The beam section reduction (SR) technique.

In a recent study by the authors (Zhang et al., 2024b), an experimental investigation was carried out on T-shaped RC beams with an un-strengthened or FRP-strengthened gap, providing preliminary verification of the effectiveness of the SR technique. While experimental study is fundamental for the understanding of the structural behaviour of RC beams with an un-strengthened/FRP-strengthened gap, it is generally laborious and time-consuming. As an economical and powerful alternative to experimental study, finite element (FE) modelling can be used to more effectively and comprehensively investigate the behaviour of such beams.

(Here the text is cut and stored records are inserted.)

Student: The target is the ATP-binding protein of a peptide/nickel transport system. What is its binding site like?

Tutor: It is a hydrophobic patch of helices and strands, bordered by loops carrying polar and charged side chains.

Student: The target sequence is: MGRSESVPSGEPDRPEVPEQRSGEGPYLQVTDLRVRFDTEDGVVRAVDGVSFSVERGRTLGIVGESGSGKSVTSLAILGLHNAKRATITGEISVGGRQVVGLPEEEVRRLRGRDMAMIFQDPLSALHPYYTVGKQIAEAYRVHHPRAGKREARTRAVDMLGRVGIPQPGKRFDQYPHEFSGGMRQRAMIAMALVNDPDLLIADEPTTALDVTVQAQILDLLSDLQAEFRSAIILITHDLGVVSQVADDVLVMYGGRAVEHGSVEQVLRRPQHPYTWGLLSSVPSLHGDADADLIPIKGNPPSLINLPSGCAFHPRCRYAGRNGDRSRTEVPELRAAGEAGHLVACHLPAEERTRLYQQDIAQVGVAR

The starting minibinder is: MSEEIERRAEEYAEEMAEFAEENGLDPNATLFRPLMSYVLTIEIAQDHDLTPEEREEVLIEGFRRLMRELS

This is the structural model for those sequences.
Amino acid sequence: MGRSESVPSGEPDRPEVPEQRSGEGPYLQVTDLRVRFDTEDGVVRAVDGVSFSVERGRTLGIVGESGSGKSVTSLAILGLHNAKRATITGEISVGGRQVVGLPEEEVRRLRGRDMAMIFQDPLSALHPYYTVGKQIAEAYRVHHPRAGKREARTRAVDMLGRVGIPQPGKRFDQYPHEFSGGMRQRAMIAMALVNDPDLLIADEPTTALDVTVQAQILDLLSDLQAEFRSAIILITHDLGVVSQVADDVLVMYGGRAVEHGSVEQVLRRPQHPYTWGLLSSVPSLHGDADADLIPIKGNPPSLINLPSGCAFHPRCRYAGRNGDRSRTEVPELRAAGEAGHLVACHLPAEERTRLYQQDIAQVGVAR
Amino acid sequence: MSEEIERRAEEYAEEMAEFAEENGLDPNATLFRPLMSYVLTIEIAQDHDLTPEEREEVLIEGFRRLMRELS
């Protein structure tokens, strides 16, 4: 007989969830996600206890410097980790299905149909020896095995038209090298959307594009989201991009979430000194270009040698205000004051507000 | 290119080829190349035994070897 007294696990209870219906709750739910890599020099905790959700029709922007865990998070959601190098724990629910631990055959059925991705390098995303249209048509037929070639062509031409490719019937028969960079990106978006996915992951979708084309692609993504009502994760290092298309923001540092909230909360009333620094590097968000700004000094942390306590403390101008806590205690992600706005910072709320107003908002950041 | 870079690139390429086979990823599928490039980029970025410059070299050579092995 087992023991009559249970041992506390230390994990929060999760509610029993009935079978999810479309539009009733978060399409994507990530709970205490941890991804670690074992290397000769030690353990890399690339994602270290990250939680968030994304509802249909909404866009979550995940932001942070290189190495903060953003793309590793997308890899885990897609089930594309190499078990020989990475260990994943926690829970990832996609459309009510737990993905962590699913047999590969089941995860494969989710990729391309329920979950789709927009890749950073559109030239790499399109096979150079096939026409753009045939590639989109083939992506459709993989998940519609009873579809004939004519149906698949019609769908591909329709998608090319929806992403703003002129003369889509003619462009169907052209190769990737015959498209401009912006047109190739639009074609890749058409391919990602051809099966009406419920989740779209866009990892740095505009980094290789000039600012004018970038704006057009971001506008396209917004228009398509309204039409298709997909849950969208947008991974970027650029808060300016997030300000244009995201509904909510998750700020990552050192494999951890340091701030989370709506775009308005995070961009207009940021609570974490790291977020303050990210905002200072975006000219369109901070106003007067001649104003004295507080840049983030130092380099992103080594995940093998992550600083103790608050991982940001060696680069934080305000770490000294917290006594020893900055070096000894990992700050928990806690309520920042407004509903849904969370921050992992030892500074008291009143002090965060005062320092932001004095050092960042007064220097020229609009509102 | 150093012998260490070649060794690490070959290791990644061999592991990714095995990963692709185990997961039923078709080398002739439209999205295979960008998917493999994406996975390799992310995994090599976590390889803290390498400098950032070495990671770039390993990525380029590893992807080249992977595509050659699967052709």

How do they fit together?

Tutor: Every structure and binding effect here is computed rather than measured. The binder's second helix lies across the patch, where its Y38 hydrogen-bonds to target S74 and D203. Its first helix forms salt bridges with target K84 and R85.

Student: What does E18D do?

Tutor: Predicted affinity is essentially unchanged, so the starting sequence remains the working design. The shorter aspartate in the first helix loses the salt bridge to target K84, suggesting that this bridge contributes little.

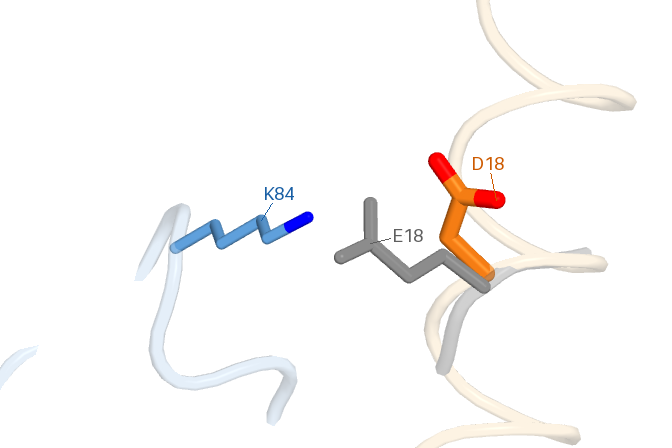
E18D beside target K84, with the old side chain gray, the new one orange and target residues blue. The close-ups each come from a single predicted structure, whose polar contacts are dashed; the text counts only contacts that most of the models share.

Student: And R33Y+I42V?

The focus of the present study is to establish a reliable FE approach specifically for T-shaped RC beams with an un-strengthened/FRP-strengthened gap, as tested by the authors (Zhang et al., 2024b). Once an FE approach for such beams is established and verified using the test results, parametric studies can be conducted using the FE approach to generate substantial data, which is essential for the establishment of the strength model and design method of such beams.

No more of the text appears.